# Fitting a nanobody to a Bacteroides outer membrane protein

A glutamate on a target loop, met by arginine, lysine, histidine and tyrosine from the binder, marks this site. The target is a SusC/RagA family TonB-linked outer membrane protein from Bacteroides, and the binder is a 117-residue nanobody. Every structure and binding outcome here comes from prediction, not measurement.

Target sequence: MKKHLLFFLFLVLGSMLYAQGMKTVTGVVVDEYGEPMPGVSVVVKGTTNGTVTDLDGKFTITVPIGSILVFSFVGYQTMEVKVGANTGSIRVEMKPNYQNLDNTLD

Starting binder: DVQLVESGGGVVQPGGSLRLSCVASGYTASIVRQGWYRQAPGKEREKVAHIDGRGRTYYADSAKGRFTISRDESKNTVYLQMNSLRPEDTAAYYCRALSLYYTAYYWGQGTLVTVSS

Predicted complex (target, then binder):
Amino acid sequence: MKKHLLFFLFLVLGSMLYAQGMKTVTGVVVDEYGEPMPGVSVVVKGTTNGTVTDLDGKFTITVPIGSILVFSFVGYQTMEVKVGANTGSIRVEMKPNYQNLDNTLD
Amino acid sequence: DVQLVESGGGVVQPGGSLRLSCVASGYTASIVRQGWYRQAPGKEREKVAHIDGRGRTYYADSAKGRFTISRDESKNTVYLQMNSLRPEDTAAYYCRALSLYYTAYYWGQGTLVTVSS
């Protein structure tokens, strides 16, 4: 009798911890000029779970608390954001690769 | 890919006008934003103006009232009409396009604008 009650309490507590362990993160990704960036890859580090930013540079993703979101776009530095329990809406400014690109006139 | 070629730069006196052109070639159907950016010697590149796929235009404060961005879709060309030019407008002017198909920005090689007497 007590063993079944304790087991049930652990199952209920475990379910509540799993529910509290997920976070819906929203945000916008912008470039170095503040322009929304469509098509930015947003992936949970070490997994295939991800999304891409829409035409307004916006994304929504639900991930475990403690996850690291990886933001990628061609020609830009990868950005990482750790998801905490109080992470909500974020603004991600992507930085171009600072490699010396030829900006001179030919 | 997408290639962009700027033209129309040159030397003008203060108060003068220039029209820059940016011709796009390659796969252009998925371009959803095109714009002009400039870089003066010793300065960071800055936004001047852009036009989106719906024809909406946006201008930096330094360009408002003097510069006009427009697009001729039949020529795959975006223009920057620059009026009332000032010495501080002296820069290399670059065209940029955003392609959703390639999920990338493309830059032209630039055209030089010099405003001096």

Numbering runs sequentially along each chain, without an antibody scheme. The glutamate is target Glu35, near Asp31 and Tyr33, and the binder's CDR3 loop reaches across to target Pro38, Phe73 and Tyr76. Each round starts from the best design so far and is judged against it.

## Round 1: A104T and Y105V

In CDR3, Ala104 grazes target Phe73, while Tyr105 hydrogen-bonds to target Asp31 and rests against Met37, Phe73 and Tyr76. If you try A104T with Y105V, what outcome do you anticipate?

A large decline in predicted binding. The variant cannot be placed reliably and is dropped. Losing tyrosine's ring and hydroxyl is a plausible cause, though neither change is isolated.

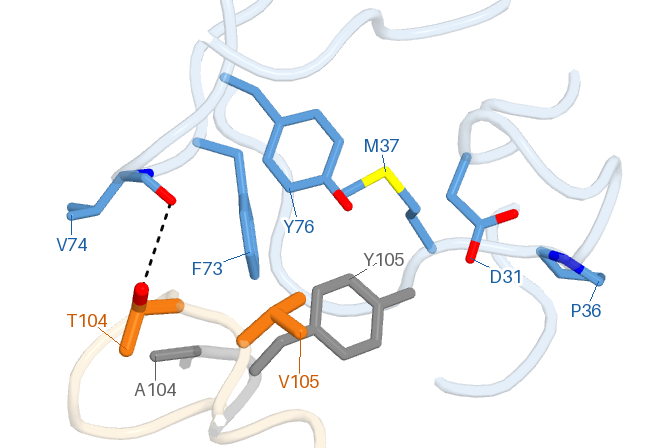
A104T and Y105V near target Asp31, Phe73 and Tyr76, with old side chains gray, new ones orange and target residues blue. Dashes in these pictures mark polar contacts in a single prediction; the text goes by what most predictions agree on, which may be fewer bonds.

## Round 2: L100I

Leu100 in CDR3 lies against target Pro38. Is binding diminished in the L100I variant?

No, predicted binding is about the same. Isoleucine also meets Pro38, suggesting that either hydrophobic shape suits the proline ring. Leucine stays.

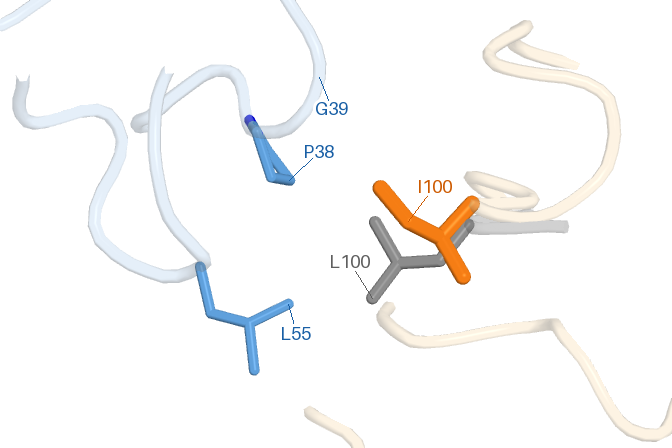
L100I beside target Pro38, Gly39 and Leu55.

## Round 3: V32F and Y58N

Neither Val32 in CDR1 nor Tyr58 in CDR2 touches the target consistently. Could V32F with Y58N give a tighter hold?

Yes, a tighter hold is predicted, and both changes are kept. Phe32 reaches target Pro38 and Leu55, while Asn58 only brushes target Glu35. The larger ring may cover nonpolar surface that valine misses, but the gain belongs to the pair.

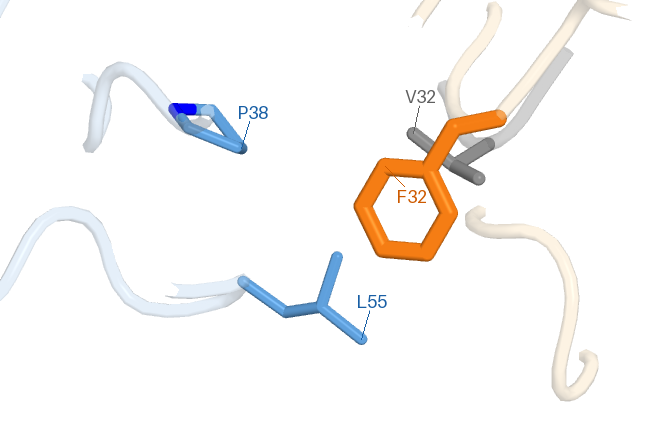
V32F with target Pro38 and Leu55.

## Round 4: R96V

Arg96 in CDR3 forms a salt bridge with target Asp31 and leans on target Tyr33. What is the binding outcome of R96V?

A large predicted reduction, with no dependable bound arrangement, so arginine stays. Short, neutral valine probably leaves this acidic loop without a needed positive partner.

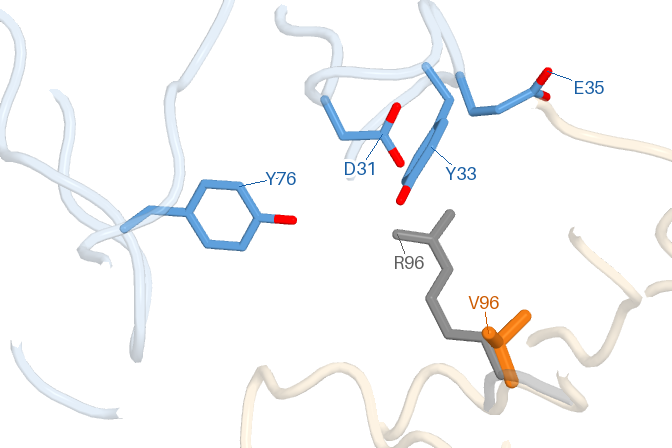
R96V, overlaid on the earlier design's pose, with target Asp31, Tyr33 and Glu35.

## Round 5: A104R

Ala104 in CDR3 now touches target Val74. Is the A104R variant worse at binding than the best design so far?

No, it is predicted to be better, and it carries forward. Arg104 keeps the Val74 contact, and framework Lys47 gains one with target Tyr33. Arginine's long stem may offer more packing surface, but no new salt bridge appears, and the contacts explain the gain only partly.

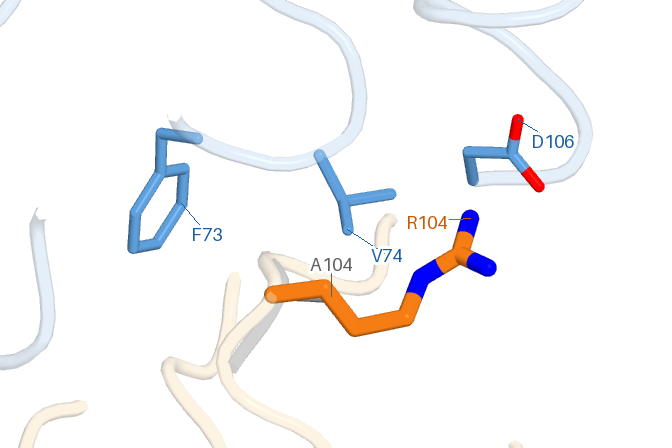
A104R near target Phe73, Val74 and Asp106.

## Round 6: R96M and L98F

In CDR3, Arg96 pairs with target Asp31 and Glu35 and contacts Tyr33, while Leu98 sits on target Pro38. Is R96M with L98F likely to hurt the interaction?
------------------------------
* [Exercise brief]
Looking at the records above, how many lines contain "variant"? Answer with the number alone.

* [Exercise output]
3